JCOC participant Dr. Frank McGrew, vice president of Stern Cardiovascular Center in Germantown, Tenn., toured the mobile medical unit and talked with its staff.

"I've been very impressed with the people and the medical facilities," he said. "And their ability to liaison with the local medical facilities, I think, is an excellent idea, not only to provide emergency specialist care for our troops, but also to help the local population."

McGrew said he always has had an interest in foreign affairs and political science.

"I think we are in the business of building nations, one person at a time," McGrew said. "Regardless of what you do on a
military basis, you have to win the hearts and minds of the people, too. So much of the stability of a country and their relationship with the United States really depends on their personal perception of the United States."

McGrew said nothing can build a closer relationship with a country like delivering medical care to the people, because there is an immediate manifestation of the benefit.

Installing adequate water and sewage systems still takes time to eradicate diseases, he noted, and education can take half a generation to yield results.
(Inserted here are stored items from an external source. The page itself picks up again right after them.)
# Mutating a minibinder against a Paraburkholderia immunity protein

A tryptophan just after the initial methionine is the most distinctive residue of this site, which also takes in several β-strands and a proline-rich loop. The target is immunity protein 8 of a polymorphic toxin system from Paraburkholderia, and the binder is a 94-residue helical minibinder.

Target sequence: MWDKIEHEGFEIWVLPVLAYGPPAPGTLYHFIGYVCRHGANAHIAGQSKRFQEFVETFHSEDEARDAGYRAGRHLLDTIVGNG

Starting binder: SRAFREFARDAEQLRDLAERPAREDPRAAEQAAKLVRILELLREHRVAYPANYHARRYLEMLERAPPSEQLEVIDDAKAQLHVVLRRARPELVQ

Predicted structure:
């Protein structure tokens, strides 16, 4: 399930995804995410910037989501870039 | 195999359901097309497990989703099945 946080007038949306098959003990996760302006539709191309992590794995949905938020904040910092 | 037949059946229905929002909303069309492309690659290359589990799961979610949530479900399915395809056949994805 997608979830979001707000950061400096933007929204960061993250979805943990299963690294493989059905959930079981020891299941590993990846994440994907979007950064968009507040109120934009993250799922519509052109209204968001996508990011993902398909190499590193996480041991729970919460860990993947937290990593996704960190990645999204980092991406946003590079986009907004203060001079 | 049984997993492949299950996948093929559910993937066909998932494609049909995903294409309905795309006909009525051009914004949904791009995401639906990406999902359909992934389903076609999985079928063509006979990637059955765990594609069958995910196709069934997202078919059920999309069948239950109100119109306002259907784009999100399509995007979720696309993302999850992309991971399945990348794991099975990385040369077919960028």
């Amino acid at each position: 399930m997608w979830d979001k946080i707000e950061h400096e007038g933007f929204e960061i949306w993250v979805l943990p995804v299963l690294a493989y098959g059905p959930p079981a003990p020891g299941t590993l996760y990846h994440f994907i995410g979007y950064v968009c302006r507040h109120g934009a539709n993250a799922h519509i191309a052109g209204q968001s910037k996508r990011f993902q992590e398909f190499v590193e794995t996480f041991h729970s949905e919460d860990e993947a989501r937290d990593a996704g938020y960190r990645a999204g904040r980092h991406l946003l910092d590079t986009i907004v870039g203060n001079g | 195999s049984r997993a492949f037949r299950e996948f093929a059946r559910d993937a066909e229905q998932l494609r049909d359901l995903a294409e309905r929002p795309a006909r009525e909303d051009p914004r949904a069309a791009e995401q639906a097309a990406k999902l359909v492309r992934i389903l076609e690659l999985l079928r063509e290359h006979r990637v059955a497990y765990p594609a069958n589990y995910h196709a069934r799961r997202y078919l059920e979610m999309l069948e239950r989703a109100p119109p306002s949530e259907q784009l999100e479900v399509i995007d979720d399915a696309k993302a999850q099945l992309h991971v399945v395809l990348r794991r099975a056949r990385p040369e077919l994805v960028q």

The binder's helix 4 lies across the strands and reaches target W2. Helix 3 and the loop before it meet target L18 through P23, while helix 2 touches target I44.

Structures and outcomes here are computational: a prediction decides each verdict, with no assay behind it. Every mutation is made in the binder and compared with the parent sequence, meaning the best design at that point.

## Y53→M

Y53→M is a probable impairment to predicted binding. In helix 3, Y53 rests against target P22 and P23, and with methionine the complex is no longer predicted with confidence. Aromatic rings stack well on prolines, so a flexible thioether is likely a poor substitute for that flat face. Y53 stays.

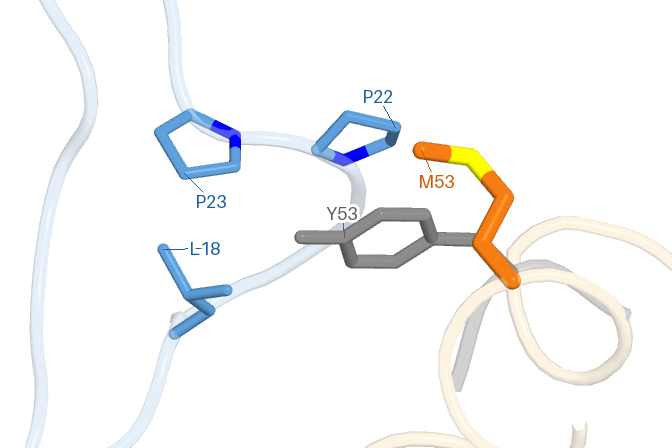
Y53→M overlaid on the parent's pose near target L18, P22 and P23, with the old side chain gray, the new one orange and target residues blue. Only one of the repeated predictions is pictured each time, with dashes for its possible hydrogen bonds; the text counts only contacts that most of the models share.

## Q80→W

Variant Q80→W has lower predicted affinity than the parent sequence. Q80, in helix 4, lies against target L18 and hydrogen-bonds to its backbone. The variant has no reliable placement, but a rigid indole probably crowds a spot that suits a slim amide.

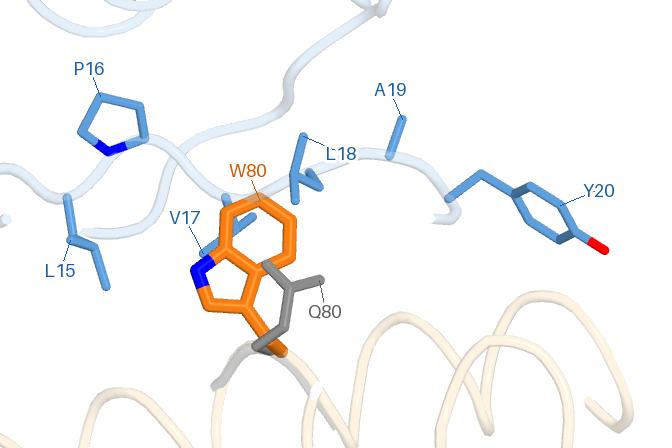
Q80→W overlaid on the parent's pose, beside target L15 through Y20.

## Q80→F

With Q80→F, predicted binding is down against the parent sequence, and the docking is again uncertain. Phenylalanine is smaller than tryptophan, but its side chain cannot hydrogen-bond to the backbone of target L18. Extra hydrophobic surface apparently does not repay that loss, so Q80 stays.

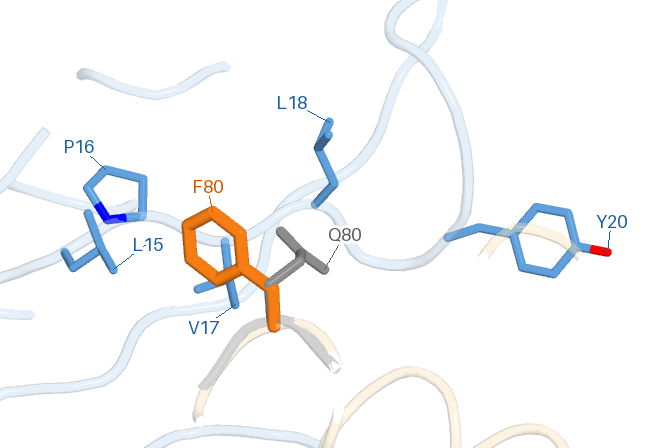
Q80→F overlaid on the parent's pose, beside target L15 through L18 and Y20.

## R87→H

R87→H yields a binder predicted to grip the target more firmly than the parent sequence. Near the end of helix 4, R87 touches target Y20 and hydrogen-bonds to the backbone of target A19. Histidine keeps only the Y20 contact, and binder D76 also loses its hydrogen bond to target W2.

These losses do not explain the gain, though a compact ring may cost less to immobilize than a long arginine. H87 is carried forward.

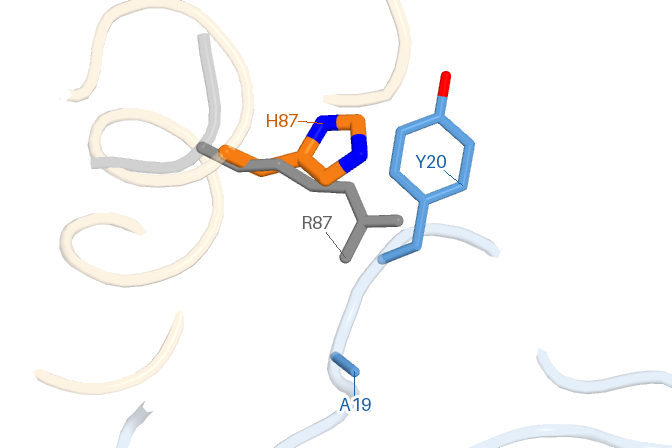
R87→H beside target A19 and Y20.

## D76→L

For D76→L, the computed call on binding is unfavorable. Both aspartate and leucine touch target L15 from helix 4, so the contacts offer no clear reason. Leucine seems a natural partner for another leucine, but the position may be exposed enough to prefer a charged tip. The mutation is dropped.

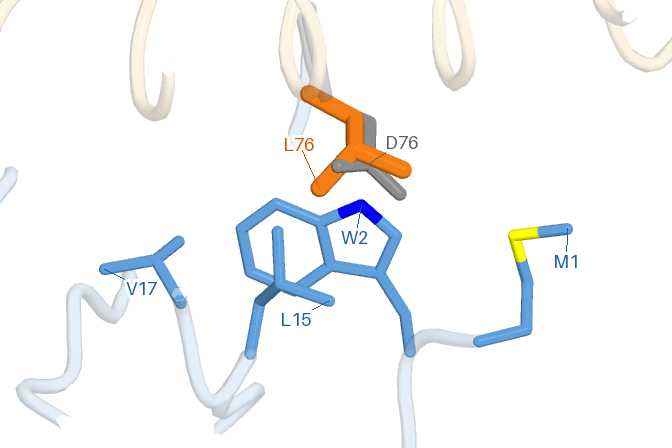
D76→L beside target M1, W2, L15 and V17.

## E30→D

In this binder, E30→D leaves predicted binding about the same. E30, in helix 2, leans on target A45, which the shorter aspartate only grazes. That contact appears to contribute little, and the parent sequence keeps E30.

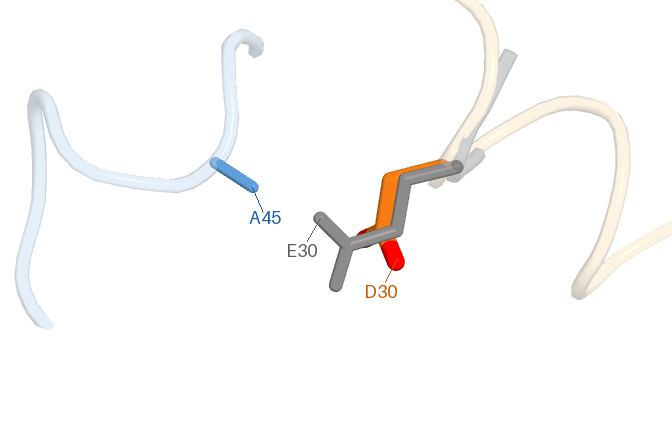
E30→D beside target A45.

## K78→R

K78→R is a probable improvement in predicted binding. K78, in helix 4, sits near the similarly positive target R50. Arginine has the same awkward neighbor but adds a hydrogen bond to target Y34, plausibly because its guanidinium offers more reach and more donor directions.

Political stability also takes a while to demonstrate benefits, he added.

"But if you set a guy's broken leg, the next day he knows what happened. He knows who did that. There's no doubt about that," McGrew said.

McGrew said he believes no agency is better suited to provide the logistical, medical and communications support for disaster and humanitarian relief than
military operations such as Joint Task Force Bravo operating continuously in a region.

"They have to have an excellent relationship with the local people to do what they do, to get the kind of things they need done," he said. "I can't think of anything better than humanitarian missions to cement that relationship.

"Also, they're here all the time," he continued. "Aid missions come and go; they're not designed to be here all the time. The
military mission is here all the time. They have the capability of providing continuing influence."

McGrew said he was impressed with the facilities and the staff of the medical team. But it is more than equipment and education that makes them stand out, he said.

"The facilities are good, the equipment is good, but the dedication and the quality of the service people at all levels ... I think is just incomparable. It makes me feel really good about the future," he said. "I was impressed with them at all levels, from the corpsmen to the chief of medicine."